### Work task
The lines you return should be those containing the string "first", taken from the data below.

### Input data
-.-.-

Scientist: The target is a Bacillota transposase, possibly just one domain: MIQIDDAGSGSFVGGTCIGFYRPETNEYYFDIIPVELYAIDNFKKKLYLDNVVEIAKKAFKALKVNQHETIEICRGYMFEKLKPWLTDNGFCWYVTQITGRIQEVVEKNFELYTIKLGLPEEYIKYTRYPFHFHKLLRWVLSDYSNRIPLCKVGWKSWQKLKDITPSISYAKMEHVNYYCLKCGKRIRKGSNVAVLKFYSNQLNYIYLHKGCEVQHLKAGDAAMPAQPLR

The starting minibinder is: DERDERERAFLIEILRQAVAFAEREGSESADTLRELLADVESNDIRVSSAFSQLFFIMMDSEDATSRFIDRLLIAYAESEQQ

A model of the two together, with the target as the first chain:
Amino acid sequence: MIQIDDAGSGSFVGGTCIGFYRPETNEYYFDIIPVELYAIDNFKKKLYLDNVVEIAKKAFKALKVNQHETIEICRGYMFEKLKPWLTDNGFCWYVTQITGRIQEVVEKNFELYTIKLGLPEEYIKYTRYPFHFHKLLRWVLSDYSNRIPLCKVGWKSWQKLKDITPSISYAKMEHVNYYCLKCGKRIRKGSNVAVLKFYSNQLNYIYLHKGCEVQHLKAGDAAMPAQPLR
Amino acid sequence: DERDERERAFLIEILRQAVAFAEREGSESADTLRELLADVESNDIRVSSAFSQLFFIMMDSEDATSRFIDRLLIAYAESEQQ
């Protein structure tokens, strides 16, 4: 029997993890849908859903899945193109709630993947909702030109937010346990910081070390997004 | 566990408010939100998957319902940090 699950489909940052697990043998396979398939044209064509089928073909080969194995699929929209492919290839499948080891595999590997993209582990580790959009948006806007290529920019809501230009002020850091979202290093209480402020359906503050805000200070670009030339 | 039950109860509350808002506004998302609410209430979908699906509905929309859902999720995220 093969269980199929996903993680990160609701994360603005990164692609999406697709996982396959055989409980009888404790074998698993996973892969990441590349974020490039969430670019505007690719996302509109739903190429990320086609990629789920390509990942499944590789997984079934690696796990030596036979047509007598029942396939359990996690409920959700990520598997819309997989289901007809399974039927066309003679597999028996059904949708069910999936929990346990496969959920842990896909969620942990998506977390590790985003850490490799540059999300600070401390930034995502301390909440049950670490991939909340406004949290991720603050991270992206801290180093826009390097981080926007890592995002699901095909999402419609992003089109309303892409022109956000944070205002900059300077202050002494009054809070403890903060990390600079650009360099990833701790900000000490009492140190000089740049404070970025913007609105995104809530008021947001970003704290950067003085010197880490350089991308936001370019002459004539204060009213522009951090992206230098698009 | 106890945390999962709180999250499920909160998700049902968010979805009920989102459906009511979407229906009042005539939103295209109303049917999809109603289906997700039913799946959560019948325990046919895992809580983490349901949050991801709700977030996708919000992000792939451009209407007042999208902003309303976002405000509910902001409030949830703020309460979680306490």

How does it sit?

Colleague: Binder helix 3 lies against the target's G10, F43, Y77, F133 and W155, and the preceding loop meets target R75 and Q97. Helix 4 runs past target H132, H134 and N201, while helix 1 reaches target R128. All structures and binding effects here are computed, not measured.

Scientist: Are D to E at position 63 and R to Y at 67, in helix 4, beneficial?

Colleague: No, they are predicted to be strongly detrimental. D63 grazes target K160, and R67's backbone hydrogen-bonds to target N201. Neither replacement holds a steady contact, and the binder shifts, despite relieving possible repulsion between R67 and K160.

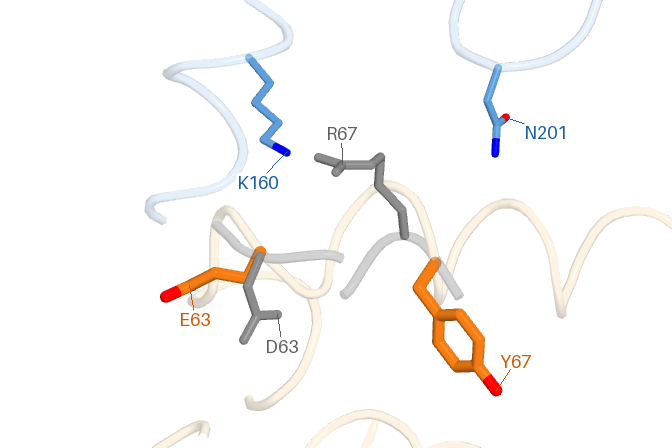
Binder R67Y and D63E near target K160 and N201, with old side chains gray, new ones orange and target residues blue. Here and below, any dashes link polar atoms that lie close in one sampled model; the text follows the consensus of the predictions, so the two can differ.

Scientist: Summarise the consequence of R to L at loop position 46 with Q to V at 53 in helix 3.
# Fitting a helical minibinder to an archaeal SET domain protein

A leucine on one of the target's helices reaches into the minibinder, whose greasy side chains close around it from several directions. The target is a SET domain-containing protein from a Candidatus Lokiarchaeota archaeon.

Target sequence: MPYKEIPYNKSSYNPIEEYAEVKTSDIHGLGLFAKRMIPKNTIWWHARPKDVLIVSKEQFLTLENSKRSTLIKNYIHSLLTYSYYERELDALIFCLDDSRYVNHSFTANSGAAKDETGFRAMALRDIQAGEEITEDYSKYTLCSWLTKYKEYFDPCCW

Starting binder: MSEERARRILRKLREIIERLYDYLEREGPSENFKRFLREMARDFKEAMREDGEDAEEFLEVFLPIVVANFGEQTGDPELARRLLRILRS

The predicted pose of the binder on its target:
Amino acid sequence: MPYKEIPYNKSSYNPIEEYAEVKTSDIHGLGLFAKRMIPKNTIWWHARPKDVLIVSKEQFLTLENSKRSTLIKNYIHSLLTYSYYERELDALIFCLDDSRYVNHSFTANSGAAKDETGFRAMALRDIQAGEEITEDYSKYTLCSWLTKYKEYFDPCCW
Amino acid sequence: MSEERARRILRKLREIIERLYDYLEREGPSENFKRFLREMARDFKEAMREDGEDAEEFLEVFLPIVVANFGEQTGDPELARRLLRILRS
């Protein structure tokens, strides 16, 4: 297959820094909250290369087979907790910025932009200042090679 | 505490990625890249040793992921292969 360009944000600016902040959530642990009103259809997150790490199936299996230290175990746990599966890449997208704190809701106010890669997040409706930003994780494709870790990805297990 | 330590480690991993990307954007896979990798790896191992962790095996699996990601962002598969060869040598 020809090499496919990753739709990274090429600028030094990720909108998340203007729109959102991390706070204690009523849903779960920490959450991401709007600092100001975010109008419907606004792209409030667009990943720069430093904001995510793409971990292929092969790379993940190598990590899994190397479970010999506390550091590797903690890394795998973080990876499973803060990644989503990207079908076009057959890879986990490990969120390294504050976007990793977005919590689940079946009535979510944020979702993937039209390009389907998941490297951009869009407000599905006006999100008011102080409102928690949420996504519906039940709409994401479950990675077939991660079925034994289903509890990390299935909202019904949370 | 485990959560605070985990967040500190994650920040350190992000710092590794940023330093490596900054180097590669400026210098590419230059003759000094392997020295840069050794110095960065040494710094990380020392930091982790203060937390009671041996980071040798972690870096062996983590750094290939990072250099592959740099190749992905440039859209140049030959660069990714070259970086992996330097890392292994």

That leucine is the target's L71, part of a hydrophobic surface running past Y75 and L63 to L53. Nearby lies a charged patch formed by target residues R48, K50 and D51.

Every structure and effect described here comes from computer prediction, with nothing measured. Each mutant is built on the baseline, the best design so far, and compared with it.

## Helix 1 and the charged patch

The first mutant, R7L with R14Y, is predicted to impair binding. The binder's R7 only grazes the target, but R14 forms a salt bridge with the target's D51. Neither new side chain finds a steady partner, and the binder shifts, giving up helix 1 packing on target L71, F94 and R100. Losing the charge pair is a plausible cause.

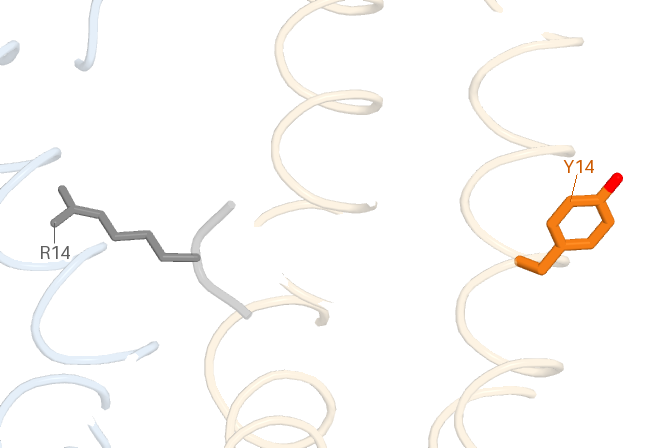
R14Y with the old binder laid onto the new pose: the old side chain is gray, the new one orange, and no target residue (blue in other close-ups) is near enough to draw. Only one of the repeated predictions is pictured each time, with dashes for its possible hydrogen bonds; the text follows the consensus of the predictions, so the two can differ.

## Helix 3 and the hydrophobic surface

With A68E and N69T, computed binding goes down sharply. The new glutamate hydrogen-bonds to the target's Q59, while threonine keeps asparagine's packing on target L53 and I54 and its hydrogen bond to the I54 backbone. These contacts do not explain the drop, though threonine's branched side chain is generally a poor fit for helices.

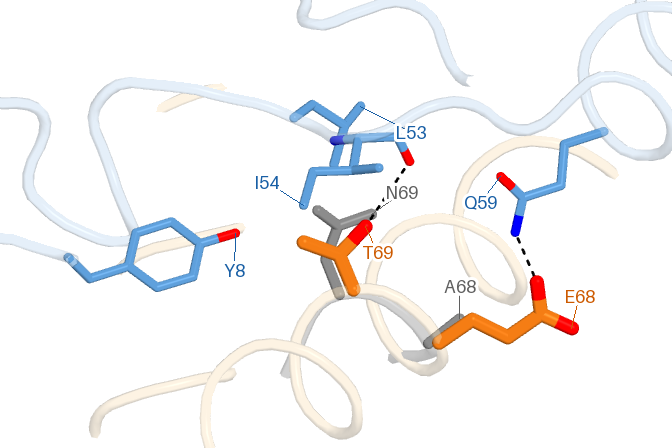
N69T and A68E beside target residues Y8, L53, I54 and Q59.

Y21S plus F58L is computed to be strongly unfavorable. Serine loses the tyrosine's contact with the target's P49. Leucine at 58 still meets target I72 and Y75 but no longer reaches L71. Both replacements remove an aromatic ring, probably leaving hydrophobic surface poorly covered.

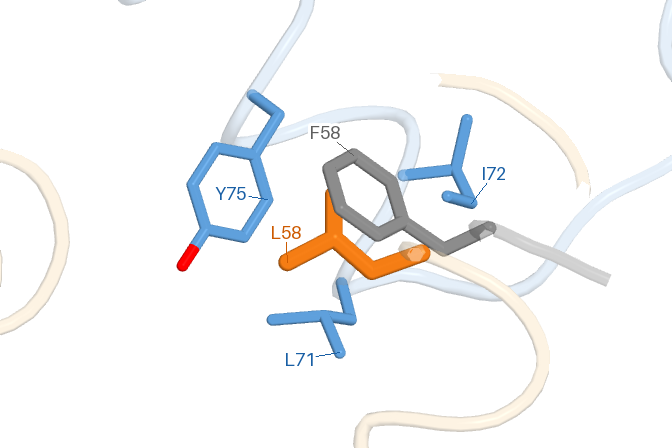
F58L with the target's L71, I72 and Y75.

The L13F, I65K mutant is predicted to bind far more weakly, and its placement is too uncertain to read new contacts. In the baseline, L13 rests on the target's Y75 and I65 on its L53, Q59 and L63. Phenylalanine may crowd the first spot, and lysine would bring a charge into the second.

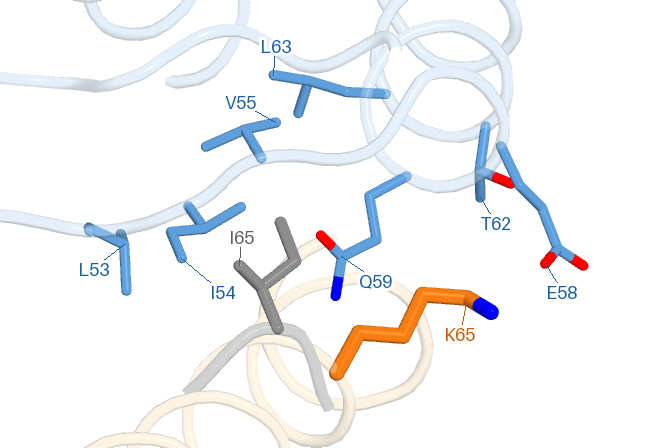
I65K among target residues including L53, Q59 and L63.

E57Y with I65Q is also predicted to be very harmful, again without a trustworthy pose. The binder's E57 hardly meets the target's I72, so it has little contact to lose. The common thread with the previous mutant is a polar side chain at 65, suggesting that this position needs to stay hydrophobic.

-.-.-

### Response to the exercise
A model of the two together, with the target as the first chain:
The first mutant, R7L with R14Y, is predicted to impair binding. The binder's R7 only grazes the target, but R14 forms a salt bridge with the target's D51. Neither new side chain finds a steady partner, and the binder shifts, giving up helix 1 packing on target L71, F94 and R100. Losing the charge pair is a plausible cause.
The L13F, I65K mutant is predicted to bind far more weakly, and its placement is too uncertain to read new contacts. In the baseline, L13 rests on the target's Y75 and I65 on its L53, Q59 and L63. Phenylalanine may crowd the first spot, and lysine would bring a charge into the second.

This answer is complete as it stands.